The sun is dropping over the sea and the late afternoon is so lovely I feel a rush of loneliness. I think about the little family who are beginning their lives in my parents’ house. Despite its new beauty, despite it being all that Maman ever dreamed of, I want to remember it just as it was when we lived there.
Below me the sea slides over the rocks in a peaceful rhythm. I stop and close my eyes for a moment to hold this sound to me. I dreamt of this in Karachi. I did this walk so many times in my head. I let my shoulders relax, feel my head clear.

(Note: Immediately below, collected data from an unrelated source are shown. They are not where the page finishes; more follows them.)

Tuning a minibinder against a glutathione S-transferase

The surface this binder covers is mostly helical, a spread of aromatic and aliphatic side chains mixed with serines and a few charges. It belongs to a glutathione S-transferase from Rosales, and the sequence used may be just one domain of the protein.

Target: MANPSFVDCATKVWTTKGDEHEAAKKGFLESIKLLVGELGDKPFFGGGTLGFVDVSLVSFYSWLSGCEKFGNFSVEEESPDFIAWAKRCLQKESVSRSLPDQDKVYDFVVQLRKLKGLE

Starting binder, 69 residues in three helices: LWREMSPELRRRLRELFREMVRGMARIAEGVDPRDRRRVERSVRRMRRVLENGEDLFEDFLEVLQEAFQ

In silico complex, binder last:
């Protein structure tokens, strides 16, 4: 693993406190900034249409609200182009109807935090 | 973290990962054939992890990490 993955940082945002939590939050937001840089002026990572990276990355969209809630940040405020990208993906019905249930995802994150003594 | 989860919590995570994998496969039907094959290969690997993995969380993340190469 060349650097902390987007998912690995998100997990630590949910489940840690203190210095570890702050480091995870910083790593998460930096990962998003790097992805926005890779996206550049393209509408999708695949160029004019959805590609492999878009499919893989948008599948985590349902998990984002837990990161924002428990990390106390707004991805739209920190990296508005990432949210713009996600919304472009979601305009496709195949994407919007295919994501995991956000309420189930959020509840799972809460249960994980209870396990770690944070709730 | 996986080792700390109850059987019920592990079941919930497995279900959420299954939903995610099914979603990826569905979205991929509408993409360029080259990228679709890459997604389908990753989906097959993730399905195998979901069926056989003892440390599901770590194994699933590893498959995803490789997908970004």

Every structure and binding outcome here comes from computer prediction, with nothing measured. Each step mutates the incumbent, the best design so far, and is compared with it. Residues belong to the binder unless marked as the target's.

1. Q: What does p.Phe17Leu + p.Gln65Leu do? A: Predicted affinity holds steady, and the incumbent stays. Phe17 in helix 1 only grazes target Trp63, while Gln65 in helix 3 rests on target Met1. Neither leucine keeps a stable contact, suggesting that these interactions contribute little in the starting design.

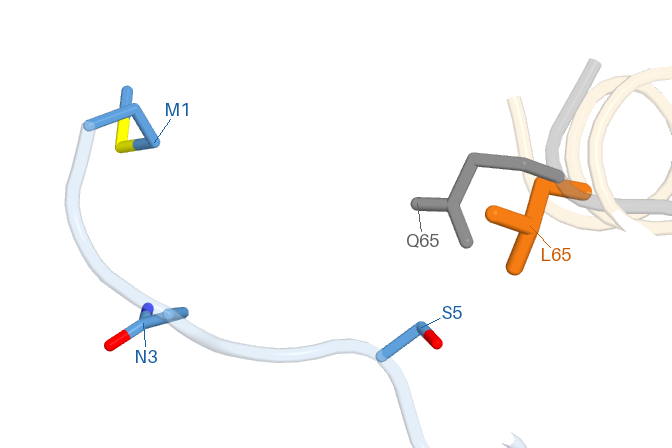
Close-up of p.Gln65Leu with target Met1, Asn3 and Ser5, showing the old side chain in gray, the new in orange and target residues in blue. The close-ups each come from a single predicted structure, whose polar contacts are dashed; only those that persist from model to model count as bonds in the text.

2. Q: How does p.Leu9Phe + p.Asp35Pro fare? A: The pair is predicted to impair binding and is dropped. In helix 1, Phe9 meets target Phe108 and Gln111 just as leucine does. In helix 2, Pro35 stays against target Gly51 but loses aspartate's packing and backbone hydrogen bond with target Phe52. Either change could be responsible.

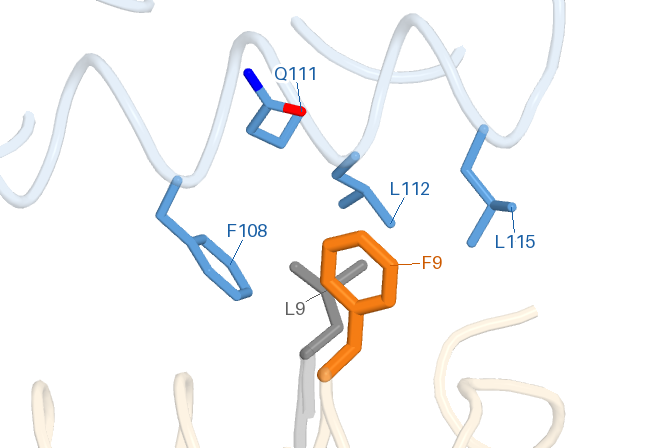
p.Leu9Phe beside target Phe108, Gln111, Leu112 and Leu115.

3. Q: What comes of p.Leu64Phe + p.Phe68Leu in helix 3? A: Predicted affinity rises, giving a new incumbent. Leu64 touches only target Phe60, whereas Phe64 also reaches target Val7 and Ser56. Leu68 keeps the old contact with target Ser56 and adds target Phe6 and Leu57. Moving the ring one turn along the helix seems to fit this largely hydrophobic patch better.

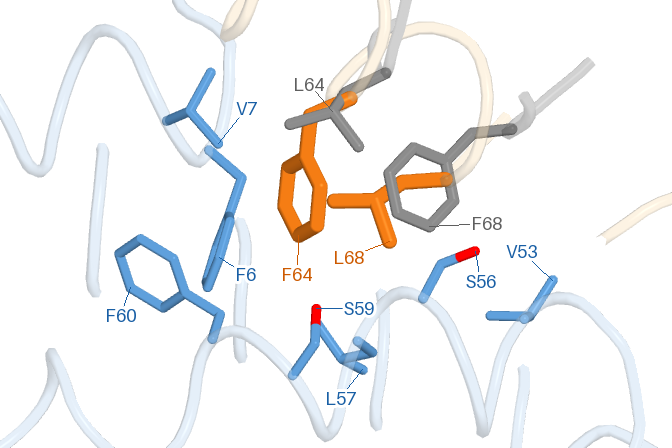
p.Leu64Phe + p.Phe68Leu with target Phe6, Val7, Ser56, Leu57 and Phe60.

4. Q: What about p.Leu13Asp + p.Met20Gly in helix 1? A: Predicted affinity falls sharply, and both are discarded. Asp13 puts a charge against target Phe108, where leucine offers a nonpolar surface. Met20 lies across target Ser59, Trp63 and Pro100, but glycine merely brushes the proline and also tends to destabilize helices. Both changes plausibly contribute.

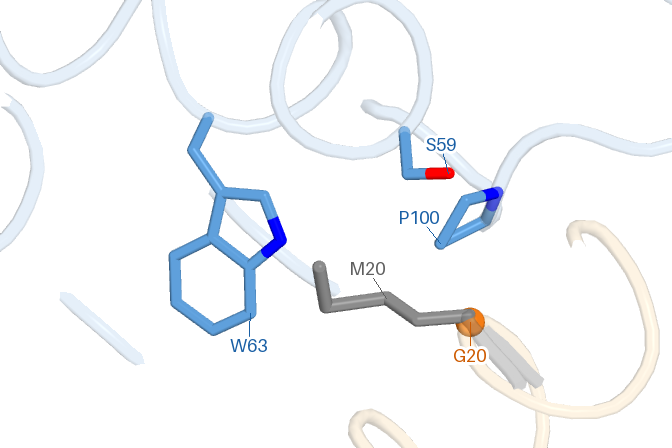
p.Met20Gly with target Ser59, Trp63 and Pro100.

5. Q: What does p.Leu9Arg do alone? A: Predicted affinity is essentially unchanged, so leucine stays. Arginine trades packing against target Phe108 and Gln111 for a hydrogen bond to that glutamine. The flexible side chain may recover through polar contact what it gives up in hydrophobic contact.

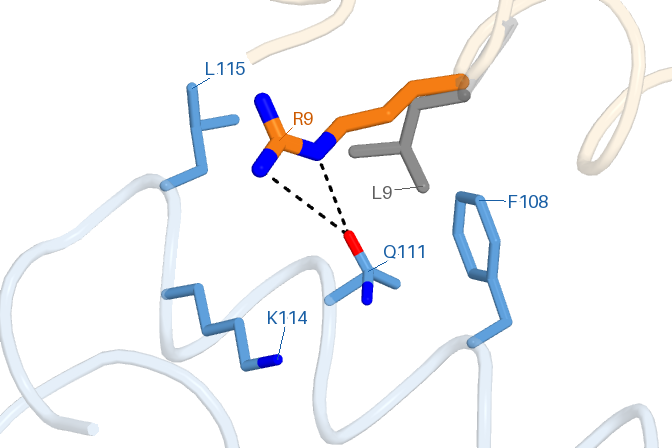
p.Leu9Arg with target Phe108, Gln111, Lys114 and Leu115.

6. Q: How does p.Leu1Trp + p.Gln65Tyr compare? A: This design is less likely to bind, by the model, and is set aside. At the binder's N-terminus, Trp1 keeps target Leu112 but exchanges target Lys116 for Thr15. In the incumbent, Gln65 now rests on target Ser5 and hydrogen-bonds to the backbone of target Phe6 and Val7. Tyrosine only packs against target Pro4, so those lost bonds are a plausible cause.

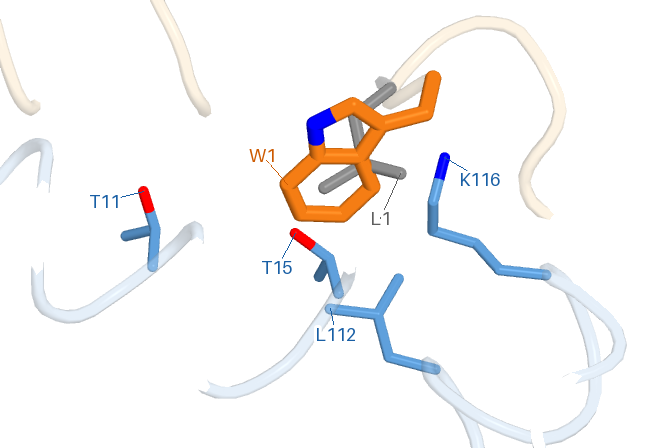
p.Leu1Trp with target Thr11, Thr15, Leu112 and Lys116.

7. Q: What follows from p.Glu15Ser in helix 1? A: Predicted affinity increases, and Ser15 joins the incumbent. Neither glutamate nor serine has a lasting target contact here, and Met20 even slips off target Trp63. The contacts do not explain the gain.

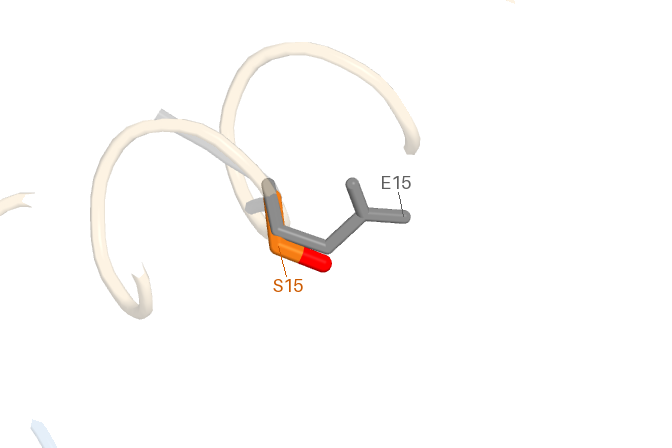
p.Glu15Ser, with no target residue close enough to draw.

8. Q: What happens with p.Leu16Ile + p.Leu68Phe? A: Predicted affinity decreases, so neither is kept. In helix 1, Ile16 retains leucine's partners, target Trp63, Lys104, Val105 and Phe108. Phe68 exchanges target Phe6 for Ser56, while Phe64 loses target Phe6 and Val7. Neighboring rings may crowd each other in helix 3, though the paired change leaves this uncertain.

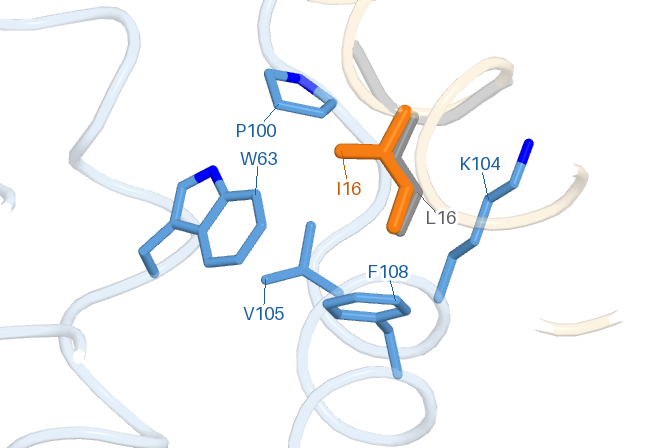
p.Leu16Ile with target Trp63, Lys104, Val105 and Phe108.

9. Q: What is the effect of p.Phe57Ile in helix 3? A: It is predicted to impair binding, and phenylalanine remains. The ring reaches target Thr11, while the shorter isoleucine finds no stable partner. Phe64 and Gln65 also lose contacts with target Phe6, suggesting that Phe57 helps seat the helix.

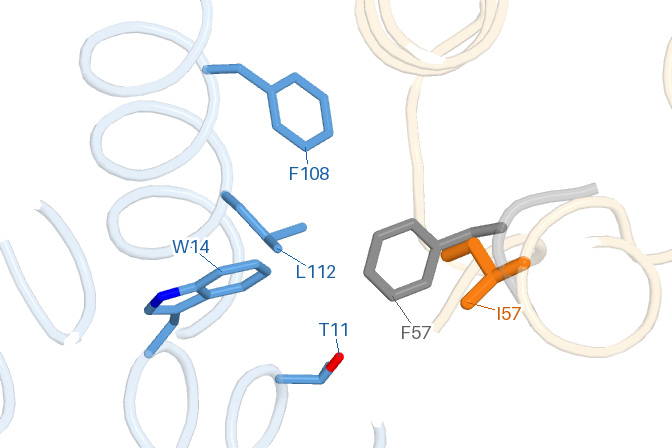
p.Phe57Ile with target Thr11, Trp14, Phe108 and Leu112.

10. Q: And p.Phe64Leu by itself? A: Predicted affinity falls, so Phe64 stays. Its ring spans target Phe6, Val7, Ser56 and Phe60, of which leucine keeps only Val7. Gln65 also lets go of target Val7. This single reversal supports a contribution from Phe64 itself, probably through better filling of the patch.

I look up at a buzzard hovering over the fields that are ploughed to a perfect pattern of curves and angles and catch sight of a crude homemade FOR SALE sign up on the hill. The house is just out of sight, but I can see the chimney rising up from the fields.
I turn and walk up the track trying to remember what was up here. I find a shabby little farm cottage lying on its own, facing southwest to St Michael’s Mount. I peer in the windows. There is functional shabby furniture inside so it has probably been rented out. Summer lets here are not kitted out with white blinds and IKEA furniture but are functional for muddy walkers and sandy feet.
I open the dilapidated garden
gate and walk round into a small garden. Once, someone loved this garden. I stand in the overgrown grass and listen to a blackbird sing his heart out into the silence. Between two camellia trees, in a perfect oval, the sea is forming into smooth bands of silver and purple.
I shiver. I am that long-ago child, standing in Loveday’s garden with Papa in awe of a house that could be ours. The windows of this house look steadily back at me. The back door has peeling white paint and a rusty knocker.
As I stand listening to the sound of a blackbird I see my grandchildren tumble out of the door and flow past me as if I am invisible. Out onto the overgrown lawn they roll with their fat little legs in the air.
Their giggles rise in the air like the cry of seabirds. I see them older, running down the track to the coastal path to the beach lugging surfboards. I see Will and Matteo heading here each summer recreating important bits of their childhood for their children, making new roots … I can make it happen.
I close the gate and hurry back to the path.
It might be way too much money but it is worth a phone call. I asked Mike if I could keep the London house instead of a settlement, mainly for the boys. Mike generously agreed and said he would pay off the last bit of our joint mortgage.
Not so generous, my solicitor said. Your husband was forced to reveal all his assets and a separate bank account in his own name holds a considerable amount of money that he was not keen to declare. Did I know that? No, I did not know that, nor had I ever really known what Mike earned. I told her that I was perfectly capable of earning my own money. Up until now, Mike had always provided for the boys and we both paid the mortgage
I walk fast for the car. I think of how little I had felt when I saw Mike again. He was polite and businesslike. He seems to have drawn a line, with apparent ease, between the life that he had and the one that is beckoning. On the day they left for Scotland I watched Will and Matteo hurry out of the house to the waiting taxi and I cried one last time for the end of the four of us, for the end of family life.